## Task to complete
For this exercise, copy exactly the lines below from the one with "Residues are numbered" through the one with "## 2. L56T+T103L" and leave out the pictures.

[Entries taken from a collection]
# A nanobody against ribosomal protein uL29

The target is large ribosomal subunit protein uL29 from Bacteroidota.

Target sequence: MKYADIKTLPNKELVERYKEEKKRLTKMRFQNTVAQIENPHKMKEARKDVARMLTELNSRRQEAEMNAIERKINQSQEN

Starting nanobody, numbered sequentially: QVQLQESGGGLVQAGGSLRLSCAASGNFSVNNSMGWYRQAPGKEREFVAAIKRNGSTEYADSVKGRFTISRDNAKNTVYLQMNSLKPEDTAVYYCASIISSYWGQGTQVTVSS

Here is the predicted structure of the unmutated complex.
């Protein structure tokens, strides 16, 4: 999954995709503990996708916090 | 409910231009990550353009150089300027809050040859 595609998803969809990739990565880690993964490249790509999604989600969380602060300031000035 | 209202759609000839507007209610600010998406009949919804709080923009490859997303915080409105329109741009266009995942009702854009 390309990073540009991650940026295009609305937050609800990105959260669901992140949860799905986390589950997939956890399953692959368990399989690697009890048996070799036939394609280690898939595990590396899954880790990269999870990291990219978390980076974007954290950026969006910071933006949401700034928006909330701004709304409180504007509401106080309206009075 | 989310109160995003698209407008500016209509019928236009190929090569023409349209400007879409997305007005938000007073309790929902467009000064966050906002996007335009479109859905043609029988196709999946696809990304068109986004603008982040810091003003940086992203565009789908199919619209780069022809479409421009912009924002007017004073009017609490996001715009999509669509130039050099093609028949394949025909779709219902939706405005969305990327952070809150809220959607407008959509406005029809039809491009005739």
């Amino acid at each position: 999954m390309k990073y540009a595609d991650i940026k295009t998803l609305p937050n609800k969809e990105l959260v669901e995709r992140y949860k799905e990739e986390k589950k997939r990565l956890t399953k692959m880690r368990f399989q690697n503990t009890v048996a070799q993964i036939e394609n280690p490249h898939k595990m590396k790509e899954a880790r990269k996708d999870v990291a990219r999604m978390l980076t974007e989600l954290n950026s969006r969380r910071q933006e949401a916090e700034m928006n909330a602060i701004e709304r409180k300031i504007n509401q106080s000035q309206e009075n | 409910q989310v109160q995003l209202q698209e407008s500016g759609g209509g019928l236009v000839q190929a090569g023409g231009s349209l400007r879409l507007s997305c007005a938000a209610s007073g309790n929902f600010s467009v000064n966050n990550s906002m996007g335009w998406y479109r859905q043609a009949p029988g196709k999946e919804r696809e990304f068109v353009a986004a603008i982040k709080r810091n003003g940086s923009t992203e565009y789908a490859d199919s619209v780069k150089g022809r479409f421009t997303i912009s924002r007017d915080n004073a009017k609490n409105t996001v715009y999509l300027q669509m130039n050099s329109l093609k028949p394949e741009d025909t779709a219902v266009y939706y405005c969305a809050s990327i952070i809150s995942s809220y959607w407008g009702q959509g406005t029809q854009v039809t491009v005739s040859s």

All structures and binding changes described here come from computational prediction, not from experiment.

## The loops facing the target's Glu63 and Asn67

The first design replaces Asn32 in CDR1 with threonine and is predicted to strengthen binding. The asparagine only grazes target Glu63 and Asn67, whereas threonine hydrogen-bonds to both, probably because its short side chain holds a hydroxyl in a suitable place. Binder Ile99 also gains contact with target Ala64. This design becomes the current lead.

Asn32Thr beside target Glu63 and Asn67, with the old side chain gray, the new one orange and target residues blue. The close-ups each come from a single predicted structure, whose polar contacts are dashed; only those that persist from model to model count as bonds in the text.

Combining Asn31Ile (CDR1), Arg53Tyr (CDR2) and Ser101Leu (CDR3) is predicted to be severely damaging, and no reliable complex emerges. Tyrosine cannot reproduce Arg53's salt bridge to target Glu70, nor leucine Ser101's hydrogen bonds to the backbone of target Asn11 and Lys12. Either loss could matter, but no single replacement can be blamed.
...
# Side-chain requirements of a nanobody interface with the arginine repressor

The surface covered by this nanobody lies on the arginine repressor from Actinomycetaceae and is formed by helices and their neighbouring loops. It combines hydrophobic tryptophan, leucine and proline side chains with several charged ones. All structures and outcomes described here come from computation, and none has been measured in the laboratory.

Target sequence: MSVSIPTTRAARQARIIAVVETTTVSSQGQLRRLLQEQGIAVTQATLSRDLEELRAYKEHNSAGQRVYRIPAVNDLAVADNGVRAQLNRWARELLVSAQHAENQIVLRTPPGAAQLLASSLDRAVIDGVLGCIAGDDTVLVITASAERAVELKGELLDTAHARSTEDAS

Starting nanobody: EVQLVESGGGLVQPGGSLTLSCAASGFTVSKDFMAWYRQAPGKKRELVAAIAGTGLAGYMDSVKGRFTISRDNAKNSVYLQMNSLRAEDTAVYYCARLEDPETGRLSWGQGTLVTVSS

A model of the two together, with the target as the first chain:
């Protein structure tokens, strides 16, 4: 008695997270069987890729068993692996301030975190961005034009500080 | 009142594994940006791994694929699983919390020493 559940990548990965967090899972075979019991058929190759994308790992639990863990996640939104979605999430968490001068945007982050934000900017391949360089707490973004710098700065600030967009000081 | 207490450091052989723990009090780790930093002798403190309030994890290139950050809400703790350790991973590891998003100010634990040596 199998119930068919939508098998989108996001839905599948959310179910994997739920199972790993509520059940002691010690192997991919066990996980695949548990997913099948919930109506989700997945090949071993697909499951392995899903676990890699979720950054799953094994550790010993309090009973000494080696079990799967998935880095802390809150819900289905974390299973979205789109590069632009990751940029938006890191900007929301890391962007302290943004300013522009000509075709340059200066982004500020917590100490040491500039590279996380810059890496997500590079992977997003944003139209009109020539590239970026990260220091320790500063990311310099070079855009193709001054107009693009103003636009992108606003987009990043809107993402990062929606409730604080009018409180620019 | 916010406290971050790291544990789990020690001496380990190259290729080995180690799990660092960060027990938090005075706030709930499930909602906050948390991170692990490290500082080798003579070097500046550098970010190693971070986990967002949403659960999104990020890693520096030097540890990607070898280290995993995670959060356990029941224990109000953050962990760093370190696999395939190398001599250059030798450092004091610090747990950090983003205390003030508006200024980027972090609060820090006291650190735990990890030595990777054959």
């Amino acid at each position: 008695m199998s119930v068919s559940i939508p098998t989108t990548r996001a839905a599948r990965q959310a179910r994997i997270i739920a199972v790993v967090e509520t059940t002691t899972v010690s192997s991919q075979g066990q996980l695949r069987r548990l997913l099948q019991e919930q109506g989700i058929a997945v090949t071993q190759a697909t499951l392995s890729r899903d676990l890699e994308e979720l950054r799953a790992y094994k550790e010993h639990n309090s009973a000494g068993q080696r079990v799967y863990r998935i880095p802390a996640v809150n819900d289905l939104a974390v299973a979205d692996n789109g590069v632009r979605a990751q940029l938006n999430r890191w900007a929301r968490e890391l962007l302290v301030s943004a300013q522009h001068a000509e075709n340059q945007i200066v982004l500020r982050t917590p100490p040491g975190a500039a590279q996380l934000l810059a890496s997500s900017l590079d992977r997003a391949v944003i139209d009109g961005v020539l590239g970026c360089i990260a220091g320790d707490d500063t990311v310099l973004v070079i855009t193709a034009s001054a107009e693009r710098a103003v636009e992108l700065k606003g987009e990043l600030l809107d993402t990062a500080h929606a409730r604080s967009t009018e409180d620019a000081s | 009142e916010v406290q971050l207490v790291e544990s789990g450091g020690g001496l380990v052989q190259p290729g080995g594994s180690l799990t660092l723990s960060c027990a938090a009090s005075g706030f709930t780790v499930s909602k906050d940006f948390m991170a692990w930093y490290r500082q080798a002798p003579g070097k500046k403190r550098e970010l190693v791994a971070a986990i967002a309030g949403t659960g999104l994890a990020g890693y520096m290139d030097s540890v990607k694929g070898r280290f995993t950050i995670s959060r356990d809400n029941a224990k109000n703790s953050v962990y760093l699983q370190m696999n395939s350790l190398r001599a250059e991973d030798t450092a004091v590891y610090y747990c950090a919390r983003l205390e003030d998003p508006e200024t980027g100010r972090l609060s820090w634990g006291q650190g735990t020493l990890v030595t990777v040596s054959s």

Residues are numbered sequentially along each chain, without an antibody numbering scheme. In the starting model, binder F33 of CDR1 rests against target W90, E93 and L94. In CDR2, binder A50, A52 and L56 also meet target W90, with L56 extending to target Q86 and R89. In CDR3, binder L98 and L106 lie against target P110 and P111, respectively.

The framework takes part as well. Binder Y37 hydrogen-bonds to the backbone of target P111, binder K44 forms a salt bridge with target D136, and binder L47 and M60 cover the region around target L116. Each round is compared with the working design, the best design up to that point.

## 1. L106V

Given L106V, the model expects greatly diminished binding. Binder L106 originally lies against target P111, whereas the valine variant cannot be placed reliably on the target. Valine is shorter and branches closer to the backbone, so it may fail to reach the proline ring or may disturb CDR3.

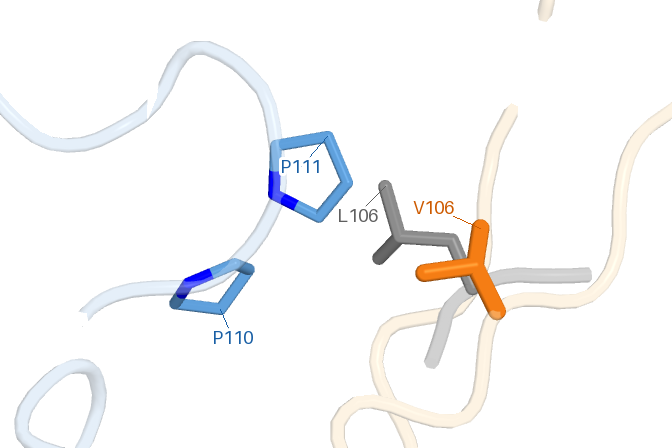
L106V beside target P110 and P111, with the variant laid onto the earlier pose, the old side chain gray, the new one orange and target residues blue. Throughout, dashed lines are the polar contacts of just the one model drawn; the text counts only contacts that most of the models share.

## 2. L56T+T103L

## Solution for this exercise
Residues are numbered sequentially along each chain, without an antibody numbering scheme. In the starting model, binder F33 of CDR1 rests against target W90, E93 and L94. In CDR2, binder A50, A52 and L56 also meet target W90, with L56 extending to target Q86 and R89. In CDR3, binder L98 and L106 lie against target P110 and P111, respectively.

The framework takes part as well. Binder Y37 hydrogen-bonds to the backbone of target P111, binder K44 forms a salt bridge with target D136, and binder L47 and M60 cover the region around target L116. Each round is compared with the working design, the best design up to that point.

## 1. L106V

Given L106V, the model expects greatly diminished binding. Binder L106 originally lies against target P111, whereas the valine variant cannot be placed reliably on the target. Valine is shorter and branches closer to the backbone, so it may fail to reach the proline ring or may disturb CDR3.

L106V beside target P110 and P111, with the variant laid onto the earlier pose, the old side chain gray, the new one orange and target residues blue. Throughout, dashed lines are the polar contacts of just the one model drawn; the text counts only contacts that most of the models share.

## 2. L56T+T103L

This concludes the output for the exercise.